ネーデルランドは国土が小さいので穀物自給率は16%(2007年)とOECD諸国の中では最低に位置するが(わが国は28%)、輸出額の内訳をみると、高価なタバコや半加工食品、チーズや牛肉、鶏肉などが上位を占めている。これに対して、輸出額トップのアメリカは大豆、トウモロコシ、小麦のいずれも穀類がトップ3を占めている。
わが国の農業がどちらを目指すかは明らかではないか。農地の少ないわが国が穀類に頼っていては、未来がないことは自明であると思う。わが国が見習うべきは、ネーデルランドやデンマーク型の付加価値の高い農業構造への転換であろう。畜産はもとより野菜や花卉、果物などが、大きな可能性を持つと考える。高級食材を求める発展著しい大きな市場もすぐ近くにあるではないか(中国等)。

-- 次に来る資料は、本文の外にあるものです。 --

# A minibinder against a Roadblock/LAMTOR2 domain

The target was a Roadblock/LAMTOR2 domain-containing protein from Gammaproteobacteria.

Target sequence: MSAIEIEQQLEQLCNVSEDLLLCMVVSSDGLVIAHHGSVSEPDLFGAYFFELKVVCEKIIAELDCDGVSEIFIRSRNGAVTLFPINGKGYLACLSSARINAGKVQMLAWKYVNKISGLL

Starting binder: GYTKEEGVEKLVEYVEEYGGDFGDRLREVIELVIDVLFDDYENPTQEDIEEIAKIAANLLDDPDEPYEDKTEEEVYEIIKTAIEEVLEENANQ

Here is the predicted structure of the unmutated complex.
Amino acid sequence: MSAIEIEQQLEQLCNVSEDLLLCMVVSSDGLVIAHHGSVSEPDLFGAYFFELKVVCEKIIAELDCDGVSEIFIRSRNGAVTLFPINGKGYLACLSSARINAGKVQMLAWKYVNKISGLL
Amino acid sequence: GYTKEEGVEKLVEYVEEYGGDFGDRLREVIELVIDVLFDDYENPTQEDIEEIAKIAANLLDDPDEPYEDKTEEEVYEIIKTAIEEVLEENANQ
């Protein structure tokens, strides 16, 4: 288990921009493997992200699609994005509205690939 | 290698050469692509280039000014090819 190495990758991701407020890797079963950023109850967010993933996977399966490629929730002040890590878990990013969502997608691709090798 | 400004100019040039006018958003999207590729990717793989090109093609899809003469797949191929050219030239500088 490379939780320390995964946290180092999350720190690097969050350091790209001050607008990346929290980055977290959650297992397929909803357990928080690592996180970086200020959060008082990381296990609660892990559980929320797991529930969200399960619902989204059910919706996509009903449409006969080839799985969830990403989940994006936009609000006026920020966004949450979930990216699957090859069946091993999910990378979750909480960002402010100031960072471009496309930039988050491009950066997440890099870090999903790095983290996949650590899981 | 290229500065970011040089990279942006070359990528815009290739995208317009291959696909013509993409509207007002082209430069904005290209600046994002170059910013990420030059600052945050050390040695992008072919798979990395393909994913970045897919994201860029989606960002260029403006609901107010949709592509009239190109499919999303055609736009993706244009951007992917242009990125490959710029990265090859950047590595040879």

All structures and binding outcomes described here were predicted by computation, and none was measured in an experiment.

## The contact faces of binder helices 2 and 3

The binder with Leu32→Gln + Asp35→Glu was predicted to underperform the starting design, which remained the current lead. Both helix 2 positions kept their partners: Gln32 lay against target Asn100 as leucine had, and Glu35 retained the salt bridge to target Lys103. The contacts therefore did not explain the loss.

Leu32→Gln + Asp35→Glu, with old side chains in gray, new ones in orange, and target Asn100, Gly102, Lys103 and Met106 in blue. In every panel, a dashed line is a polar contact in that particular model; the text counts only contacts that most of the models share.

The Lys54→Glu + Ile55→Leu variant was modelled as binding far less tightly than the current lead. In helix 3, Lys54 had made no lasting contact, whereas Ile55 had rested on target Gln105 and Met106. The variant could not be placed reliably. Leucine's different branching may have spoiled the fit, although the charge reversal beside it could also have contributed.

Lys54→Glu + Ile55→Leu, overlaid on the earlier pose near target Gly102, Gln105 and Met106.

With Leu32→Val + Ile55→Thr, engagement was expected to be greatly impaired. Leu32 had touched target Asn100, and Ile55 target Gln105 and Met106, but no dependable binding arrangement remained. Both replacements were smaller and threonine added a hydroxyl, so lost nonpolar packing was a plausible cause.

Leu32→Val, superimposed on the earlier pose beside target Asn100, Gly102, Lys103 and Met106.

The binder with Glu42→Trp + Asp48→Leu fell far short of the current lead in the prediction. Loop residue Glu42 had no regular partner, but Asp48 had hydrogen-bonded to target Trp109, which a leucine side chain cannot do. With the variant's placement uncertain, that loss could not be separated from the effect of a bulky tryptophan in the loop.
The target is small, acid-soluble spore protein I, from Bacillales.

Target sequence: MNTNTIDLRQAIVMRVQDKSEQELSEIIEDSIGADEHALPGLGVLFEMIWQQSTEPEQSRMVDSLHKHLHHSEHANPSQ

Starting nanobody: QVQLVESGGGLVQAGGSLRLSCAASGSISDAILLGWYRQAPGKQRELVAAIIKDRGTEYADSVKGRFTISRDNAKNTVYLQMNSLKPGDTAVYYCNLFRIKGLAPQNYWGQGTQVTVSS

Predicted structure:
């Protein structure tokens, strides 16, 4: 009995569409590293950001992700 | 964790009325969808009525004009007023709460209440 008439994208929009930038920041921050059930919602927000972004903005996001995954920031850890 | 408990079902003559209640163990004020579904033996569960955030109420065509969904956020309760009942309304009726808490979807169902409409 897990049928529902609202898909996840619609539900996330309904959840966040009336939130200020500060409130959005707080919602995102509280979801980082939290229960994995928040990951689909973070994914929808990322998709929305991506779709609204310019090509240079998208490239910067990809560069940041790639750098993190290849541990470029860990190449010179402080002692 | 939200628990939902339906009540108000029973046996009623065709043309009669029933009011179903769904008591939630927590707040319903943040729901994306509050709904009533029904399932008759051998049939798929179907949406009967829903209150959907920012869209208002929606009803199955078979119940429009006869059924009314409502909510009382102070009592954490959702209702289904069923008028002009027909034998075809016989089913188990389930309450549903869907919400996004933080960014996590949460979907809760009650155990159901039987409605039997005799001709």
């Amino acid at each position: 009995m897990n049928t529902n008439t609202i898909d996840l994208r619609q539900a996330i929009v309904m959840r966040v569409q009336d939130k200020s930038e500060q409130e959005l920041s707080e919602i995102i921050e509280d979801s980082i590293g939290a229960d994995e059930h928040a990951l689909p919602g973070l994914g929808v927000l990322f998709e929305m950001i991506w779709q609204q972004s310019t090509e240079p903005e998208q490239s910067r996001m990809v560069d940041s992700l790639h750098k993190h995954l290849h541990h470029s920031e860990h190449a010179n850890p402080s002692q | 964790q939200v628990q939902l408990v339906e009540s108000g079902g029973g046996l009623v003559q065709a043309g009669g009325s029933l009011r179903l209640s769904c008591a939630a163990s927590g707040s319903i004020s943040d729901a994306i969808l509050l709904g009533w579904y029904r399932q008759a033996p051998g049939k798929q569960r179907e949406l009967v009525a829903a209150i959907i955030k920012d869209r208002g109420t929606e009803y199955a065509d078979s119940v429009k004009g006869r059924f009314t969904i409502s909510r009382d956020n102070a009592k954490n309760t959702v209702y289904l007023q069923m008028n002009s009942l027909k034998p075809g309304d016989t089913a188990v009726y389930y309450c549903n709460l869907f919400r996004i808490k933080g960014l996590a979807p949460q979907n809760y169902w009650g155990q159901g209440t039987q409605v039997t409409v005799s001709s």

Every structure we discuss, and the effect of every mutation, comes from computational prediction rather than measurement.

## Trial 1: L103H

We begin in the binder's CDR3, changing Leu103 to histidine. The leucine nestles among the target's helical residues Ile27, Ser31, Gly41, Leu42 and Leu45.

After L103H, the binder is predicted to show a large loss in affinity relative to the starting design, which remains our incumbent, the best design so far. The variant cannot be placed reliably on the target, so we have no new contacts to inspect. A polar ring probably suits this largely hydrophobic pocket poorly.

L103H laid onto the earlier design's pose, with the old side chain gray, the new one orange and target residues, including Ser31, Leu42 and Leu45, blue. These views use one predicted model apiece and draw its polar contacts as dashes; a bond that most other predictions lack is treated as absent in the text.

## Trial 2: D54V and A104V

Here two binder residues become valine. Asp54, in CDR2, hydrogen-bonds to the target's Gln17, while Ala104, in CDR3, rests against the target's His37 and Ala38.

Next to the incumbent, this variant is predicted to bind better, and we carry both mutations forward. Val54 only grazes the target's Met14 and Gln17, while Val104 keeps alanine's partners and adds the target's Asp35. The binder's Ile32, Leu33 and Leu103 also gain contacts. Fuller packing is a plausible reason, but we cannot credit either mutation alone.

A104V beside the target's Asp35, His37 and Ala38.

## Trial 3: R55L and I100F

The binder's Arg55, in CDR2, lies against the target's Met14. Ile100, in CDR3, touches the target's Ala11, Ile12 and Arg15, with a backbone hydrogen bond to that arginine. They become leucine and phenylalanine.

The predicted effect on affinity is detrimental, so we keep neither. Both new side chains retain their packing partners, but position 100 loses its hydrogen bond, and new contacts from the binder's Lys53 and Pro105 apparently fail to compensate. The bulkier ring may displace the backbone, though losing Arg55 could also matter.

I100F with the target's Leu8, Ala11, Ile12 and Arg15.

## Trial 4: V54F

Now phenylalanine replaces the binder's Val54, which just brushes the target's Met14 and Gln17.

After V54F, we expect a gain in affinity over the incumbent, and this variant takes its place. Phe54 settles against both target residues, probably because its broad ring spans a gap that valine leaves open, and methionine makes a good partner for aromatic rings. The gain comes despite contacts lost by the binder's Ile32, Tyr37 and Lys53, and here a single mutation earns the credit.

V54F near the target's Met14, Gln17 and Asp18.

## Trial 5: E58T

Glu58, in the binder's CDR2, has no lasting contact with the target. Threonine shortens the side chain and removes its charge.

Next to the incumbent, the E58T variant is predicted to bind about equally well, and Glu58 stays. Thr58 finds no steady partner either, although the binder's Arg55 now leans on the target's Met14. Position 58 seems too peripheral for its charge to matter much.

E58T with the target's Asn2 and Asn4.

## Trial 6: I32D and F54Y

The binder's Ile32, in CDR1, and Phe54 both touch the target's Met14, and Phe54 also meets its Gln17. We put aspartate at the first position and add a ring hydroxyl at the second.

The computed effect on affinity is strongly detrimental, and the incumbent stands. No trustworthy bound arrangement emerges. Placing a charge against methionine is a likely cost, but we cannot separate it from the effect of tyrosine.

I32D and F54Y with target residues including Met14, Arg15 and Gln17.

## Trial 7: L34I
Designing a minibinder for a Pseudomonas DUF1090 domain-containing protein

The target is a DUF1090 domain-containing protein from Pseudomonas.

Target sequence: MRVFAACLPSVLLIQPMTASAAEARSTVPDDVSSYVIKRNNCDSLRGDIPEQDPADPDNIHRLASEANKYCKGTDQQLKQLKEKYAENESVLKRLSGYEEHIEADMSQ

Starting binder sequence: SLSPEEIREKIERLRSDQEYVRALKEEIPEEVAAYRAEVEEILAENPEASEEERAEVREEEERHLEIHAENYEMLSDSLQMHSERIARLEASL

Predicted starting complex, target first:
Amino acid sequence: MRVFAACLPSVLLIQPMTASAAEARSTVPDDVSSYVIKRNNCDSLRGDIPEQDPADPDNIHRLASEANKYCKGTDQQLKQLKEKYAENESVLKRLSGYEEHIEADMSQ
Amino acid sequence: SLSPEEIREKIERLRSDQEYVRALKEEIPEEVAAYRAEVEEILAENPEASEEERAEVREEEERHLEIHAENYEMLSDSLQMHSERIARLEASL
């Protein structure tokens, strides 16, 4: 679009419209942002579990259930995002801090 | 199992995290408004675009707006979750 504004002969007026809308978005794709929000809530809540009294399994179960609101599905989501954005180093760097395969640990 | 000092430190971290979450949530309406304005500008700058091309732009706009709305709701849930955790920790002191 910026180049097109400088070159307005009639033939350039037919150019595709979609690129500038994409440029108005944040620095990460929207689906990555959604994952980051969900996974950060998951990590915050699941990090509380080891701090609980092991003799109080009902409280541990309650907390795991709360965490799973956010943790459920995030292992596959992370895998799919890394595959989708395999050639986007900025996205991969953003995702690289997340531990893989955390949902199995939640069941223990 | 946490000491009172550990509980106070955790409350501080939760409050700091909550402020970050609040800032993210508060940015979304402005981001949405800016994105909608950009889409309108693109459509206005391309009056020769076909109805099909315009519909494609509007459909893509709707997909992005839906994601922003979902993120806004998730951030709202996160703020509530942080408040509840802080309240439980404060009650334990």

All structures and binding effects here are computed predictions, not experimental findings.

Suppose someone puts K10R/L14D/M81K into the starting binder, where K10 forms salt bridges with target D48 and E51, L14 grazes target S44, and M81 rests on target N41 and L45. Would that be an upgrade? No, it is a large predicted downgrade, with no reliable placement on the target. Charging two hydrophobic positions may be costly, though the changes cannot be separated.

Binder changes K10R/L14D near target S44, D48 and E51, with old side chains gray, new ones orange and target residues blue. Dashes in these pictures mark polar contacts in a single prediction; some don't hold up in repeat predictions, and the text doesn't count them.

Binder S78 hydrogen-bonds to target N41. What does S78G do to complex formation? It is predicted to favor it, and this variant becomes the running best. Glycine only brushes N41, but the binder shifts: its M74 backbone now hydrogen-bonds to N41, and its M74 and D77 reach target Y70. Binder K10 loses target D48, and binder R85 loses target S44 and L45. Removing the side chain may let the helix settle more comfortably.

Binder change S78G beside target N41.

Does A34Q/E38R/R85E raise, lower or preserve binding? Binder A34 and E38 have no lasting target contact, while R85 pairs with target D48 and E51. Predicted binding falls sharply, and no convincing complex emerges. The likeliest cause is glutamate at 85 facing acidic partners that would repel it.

食料安保についてはむしろ、コメそのものではなく、水田や耕地面積を維持・確保する施策を重視すべきである。
このように考えると、わが国のカロリーベースの食料自給率を政策目標に掲げるやり方には、そろそろ終止符を打つべきではないか。農業を本当に強くするためには、たとえば農林水産物の輸出額(現在4920億円、目標1兆円水準)等を目標に据える方が、はるかに理にかなっているように思われる。